Amit Singh, who has more than three decades of experience in the cockpit, said pilot rest standards in the United States and Europe are designed to protect sleep quality through circadian modeling and fatigue research, while India’s approach has largely been based on counting hours. U.S. airlines are required to guarantee pilots eight hours of uninterrupted sleep opportunity and adhere to cumulative limits that account for fatigue over time, he said.
India’s rules, by contrast, have focused on how long a pilot is off duty — in some cases they provide more rest hours on paper, he said, but don’t account for whether that time allows for restorative sleep. The problem is exacerbated, Singh said, by “poor airline safety culture and regulatory oversight.”
After the chaos last month, IndiGo circulated an apology script for pilots to read from the cockpit. Two pilots told The Post they had refused to comply with the order.

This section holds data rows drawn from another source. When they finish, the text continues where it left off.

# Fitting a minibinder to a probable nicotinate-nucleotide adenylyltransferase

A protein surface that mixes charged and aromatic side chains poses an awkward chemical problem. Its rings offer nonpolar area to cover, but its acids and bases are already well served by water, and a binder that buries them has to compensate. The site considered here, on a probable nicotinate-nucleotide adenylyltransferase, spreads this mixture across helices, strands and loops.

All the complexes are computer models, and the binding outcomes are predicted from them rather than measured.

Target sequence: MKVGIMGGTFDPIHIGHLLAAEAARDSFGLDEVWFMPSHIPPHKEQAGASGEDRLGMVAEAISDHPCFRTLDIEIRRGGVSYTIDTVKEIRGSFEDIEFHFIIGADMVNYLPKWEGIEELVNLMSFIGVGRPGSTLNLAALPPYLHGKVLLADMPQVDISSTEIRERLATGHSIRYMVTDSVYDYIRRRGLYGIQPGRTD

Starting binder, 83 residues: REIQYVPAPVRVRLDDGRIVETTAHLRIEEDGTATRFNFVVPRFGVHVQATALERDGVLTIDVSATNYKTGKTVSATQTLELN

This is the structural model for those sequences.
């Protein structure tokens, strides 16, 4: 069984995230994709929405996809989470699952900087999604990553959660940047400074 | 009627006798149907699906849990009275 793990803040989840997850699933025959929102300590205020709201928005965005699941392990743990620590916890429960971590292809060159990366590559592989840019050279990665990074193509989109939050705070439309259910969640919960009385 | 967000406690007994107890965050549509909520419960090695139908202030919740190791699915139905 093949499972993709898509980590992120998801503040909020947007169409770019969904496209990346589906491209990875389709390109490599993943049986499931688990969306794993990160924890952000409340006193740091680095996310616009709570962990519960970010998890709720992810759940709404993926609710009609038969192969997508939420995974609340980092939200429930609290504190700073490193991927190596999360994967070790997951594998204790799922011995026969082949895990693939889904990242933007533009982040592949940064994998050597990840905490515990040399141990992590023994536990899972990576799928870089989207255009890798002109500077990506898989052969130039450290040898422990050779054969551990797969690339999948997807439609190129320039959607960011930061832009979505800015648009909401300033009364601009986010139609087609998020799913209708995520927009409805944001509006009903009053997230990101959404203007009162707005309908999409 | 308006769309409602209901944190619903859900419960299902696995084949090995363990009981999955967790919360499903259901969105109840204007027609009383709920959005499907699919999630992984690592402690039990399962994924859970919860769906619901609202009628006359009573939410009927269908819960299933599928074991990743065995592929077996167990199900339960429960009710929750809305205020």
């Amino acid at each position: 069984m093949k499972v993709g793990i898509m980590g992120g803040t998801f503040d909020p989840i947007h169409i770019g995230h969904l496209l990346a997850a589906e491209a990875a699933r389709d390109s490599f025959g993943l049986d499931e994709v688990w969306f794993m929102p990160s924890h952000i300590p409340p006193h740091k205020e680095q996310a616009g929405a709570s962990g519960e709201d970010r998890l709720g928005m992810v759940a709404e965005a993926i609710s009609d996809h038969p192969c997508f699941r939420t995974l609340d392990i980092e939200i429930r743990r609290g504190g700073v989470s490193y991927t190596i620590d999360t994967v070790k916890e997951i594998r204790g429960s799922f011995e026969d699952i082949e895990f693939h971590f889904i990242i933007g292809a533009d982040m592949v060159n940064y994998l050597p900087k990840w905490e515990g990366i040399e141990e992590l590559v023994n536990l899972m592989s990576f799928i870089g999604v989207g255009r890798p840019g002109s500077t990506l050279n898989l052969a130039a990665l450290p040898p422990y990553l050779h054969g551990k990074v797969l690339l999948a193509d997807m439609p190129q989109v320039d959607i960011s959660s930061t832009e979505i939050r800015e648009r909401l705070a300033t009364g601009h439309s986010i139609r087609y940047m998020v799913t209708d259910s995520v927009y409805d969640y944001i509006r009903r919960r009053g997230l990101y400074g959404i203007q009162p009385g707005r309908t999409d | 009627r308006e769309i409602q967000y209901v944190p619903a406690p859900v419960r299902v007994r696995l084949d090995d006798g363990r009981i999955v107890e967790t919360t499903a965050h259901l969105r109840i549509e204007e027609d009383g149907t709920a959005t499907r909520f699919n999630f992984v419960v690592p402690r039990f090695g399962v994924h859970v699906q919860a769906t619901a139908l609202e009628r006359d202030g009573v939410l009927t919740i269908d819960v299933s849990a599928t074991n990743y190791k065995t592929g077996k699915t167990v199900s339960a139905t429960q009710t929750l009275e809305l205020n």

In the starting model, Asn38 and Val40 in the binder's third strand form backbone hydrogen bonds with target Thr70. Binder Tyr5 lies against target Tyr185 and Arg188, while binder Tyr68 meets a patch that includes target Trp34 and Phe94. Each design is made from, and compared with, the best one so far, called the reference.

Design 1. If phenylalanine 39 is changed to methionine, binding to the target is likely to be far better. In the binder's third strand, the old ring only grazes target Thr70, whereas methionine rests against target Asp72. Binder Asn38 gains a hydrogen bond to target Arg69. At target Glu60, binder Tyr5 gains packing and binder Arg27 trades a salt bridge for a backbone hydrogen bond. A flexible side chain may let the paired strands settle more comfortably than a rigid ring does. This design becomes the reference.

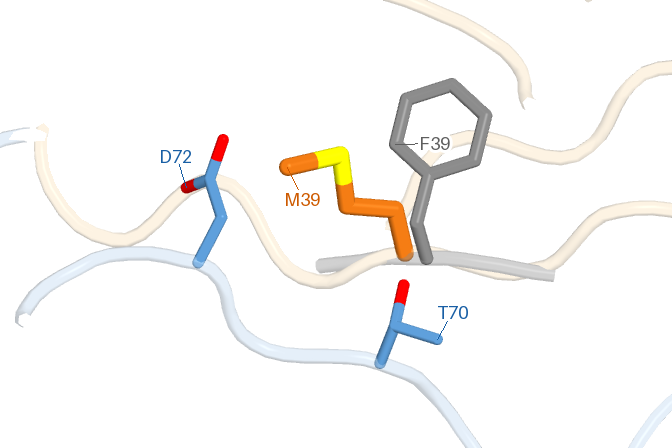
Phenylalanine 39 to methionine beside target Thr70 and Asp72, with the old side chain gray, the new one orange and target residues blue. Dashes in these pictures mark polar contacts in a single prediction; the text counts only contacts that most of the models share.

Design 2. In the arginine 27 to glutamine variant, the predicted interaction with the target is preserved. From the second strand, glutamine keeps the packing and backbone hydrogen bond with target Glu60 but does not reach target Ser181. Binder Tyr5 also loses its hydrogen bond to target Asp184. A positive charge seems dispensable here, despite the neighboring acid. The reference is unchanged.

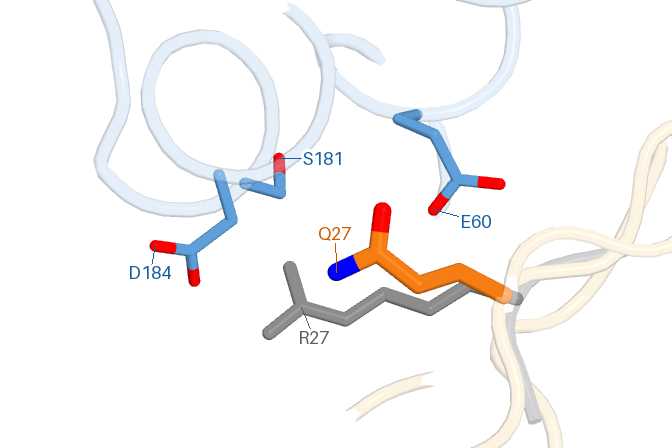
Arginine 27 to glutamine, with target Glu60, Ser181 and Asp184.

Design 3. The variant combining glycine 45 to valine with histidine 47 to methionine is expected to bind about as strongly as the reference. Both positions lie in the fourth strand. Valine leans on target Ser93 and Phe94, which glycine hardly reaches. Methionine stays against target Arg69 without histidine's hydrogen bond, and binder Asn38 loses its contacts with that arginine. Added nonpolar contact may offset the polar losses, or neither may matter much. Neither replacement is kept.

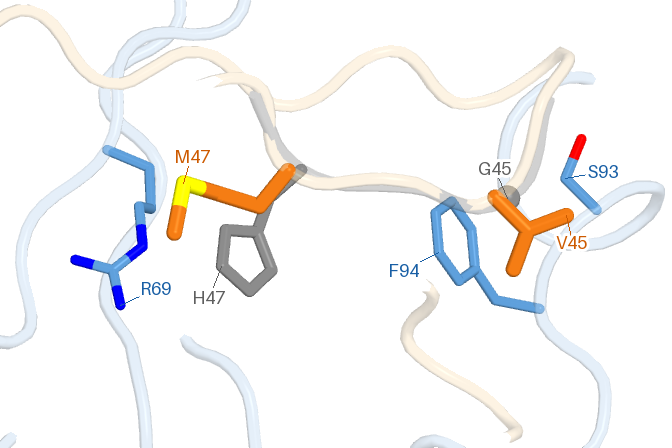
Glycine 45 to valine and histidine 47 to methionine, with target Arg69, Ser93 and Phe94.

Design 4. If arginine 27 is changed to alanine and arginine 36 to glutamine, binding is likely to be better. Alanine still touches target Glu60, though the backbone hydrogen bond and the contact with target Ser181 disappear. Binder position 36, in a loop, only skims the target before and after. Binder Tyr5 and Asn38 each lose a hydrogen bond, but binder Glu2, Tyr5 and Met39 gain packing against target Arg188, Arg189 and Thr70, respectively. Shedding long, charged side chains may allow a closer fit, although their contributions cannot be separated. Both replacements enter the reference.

“It is so infuriating that management … did not once apologize to us or sympathize with us,” said the Delhi-based pilot. “And I’m supposed to apologize on behalf of them?”
Flying on empty
The Delhi-based pilot said she now regrets the nearly $80,000 she spent on flight training. But her biggest mistake, she believes, was the contract she signed with IndiGo, which included clauses that require her to pay more than $50,000 to the company if she leaves before five years are up.
Pilots said such contracts are common at Indigo and Air India. The airlines say the financial penalties for opting out are necessary to help recoup training expenses.
Last year, the pilot in Delhi fell seriously ill. After she had exhausted her 12 days of sick leave, she said, the airline threatened to place her into a “dependability” program that freezes promotions, bonuses and travel benefits. She returned to work, she said, but her health has continued to suffer.
[1] To be 1000% accurate, the Post discusses the problems incurred by Indigo, the largest carrier in the world. If the regulator has issues dealing with its biggest certificate, it is fair to assume that its capacity to assure the compliance of Air India is equally lacking.